Portrait of Mrs. Jean Wight


1931
Jean Wight was the wife of one of Diego’s assistants in Detroit, Clifford Wight. It is a cold, bland and conventional portrait. Frida very much disliked Jean. She said that Jean was a hypochondriac, only talks about her illnesses and makes no effort to study anything or work. The inscription at the bottom reads: “Portrait of Mrs. Jean Wight, painted in January of 1931 in the city of San Francisco Cal. by Frieda Kahlo“. Again Frida uses a reoccurring theme in which the portrait subject is placed between drawn drapes in front of a window.


Henry Ford Hospital


1932
On July 4th, 1932, Frida suffered a miscarriage in the Henry Ford Hospital in Detroit.

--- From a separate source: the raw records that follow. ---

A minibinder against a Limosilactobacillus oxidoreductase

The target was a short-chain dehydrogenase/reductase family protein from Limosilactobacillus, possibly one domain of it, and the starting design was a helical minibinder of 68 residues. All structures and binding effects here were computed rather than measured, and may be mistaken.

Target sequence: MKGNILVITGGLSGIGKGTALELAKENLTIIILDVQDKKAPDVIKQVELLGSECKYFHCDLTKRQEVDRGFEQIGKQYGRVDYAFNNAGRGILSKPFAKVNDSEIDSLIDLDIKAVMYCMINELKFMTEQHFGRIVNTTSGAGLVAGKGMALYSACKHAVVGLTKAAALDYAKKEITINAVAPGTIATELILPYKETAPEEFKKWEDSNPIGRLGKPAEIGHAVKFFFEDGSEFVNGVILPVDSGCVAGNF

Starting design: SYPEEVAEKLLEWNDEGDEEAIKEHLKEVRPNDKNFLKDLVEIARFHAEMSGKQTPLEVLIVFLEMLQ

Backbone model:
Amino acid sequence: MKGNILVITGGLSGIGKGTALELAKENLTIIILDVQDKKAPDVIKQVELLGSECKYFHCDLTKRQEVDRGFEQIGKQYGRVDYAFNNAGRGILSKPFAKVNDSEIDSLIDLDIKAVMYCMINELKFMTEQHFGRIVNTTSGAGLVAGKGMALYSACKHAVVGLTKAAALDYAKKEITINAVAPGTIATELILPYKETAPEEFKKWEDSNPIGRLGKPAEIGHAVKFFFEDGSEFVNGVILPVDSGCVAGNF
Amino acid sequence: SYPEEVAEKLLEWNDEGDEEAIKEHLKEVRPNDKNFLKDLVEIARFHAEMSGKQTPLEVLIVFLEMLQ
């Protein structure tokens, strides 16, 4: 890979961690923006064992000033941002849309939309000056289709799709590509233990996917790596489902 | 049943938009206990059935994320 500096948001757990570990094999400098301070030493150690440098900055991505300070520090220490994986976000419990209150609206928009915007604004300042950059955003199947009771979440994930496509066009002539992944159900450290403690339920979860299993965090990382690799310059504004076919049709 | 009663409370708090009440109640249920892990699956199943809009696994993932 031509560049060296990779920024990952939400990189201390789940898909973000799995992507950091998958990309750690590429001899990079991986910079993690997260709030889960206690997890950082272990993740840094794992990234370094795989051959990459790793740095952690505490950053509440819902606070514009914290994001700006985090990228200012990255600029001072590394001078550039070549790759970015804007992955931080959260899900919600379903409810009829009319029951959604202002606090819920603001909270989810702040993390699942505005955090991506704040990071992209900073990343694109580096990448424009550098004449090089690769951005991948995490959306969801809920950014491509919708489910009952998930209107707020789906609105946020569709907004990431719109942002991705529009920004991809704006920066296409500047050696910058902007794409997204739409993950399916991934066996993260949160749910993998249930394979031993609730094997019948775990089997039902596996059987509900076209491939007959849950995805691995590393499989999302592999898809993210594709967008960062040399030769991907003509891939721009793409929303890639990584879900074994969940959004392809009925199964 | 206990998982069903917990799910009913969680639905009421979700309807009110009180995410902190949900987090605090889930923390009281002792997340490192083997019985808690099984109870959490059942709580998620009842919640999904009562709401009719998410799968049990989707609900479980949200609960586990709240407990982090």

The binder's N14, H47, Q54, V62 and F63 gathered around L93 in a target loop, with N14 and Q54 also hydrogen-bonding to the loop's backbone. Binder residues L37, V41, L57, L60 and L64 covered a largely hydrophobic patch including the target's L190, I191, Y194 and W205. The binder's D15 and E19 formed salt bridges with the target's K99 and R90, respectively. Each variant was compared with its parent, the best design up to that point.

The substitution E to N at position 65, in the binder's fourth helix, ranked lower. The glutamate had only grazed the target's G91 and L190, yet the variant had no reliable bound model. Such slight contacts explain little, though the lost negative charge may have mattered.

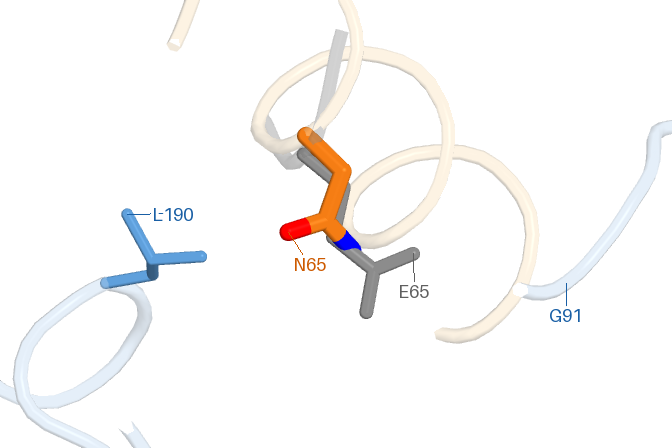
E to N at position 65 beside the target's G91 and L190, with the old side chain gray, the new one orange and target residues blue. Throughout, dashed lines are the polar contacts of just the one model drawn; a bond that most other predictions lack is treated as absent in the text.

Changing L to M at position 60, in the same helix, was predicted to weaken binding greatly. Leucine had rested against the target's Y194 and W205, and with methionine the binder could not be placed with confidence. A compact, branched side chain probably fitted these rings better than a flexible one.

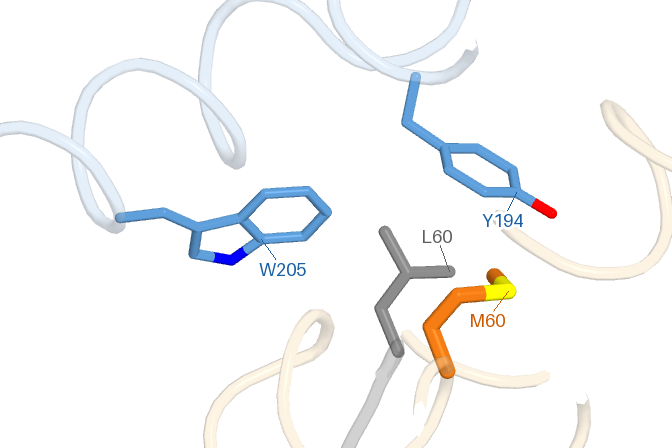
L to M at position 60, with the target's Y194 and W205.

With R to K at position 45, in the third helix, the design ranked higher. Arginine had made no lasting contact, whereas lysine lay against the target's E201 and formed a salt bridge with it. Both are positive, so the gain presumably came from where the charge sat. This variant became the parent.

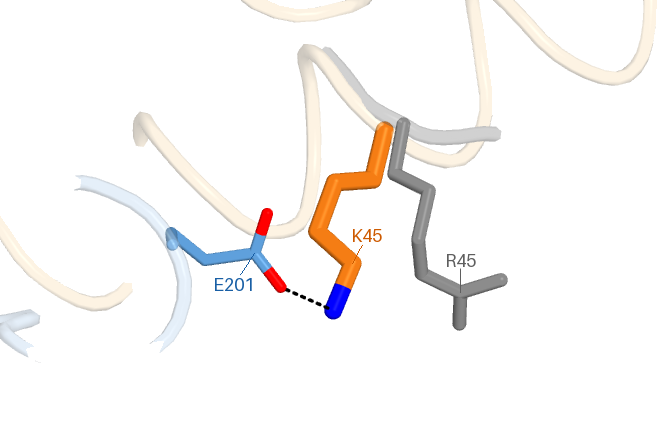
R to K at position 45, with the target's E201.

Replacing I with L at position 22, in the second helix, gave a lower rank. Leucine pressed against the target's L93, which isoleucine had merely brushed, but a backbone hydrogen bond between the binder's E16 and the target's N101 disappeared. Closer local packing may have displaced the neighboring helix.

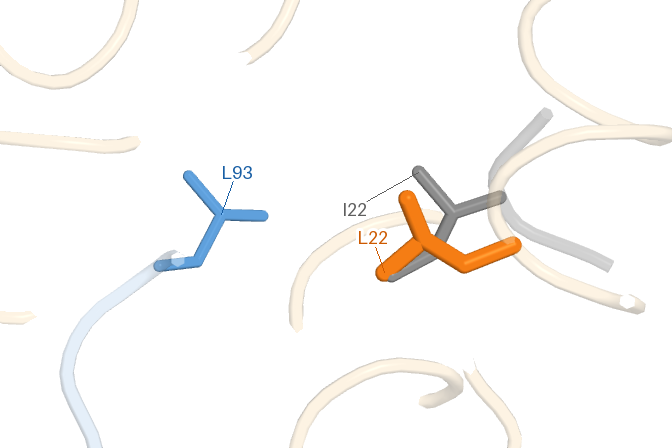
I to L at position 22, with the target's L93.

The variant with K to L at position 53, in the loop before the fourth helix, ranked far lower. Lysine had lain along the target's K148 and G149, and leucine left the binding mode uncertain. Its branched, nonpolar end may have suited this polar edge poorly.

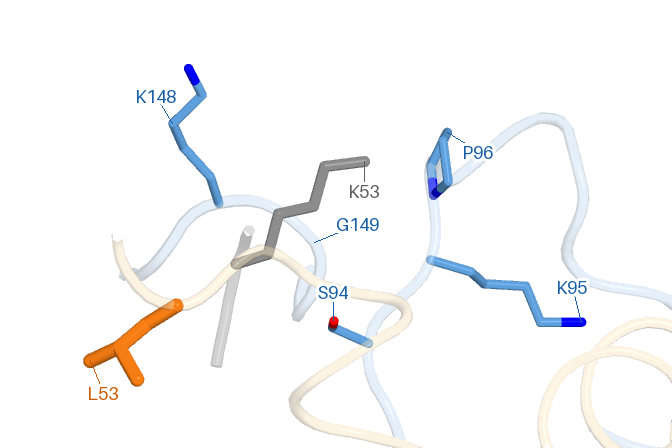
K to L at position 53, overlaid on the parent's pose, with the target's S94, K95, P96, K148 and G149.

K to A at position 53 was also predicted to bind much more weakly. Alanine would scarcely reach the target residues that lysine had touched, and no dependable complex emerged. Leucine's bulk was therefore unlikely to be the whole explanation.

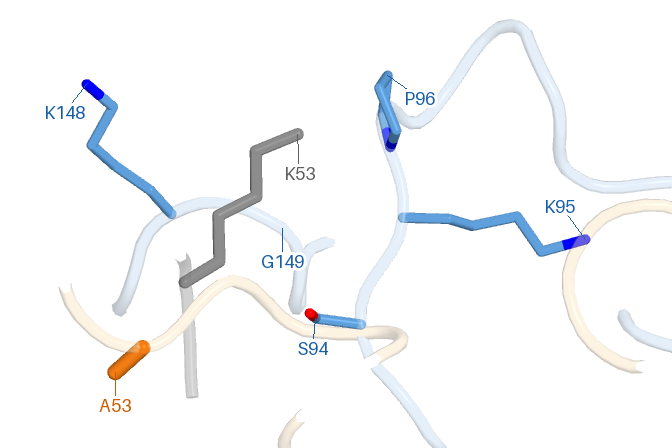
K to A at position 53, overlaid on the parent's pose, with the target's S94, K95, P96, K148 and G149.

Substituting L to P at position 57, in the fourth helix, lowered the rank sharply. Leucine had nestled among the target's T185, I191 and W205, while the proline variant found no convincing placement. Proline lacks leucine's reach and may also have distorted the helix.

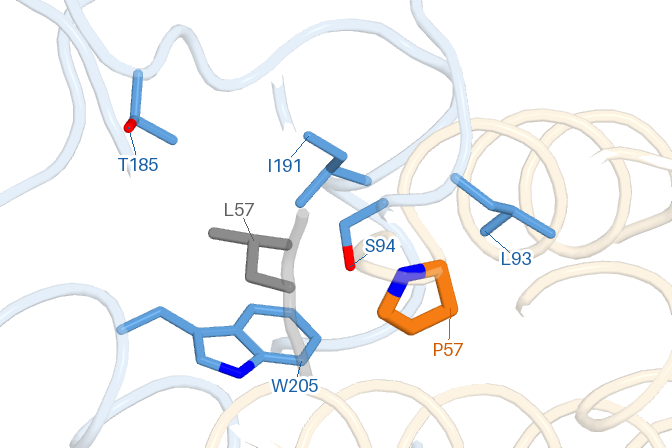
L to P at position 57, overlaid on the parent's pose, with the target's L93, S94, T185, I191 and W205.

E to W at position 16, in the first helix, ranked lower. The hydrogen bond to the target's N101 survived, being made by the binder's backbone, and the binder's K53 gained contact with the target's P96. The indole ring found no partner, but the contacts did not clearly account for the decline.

In this disturbing work, Kahlo paints herself lying on her back in a hospital bed after a miscarriage. The figure in the painting is unclothed, the sheets beneath her are bloody, and a large tear falls from her left eye. The bed and its sad inhabitant float in an abstract space circled by six images relating to the miscarriage. All of the images are tied to blood-red filaments that she holds against her stomach as if they were umbilical cords. The main image is a perfectly formed male fetus, little “Dieguito“, she had longed to have. The orchid was a gift from Diego. “When I painted it I had the idea of a sexual thing mixed with the sentimental” Frida said. The snail she said, alludes to the slow paced miscarriage. The salmon pink plaster female torso she said was her “idea of explaining the insides of a woman”. The cruel looking machine she invented “to explain the mechanical part of the whole business“. Finally, in the lower right corner is her fractured pelvis that made it impossible for her to have children.


My Birth


1932
At the encouragement of her husband Diego, Frida embarked upon a project to document the major events of her life in a series of paintings. In this painting, her first in the series, she depicts, as she put it, “how I imagined I was born.” In her diary, Frida comments that in this painting she “gave birth to herself“…a remark with numerous allusions. A frighteningly large head emerges from the mother’s womb….unmistakably the head of Frida. The half-born baby drooping into a puddle of blood refers to the child that Frida had just lost in a miscarriage. The head of the mother is covered by a sheet – a reference to the recent death of her own mother. In place of the dead mother’s hidden face, Frida painted the face of the weeping Virgin of Sorrows in a picture above the bed. Pierced by daggers and in tears, the Virgin looks on but cannot save the situation. The painting was meant to be a retablo but Frida never inscribed the unfurled scroll at the bottom. No words were necessary….there was no miracle or salvation to proclaim…the drama in this painting is brutally clear. Or, perhaps it was left bank as a way of saying that the miracle she needed could not be granted, even through intervention of the Virgin. This painting may have also been influenced by a 16th Century sculpture of the Aztec Goddess Tlazolteotl giving birth to an adult male warrior.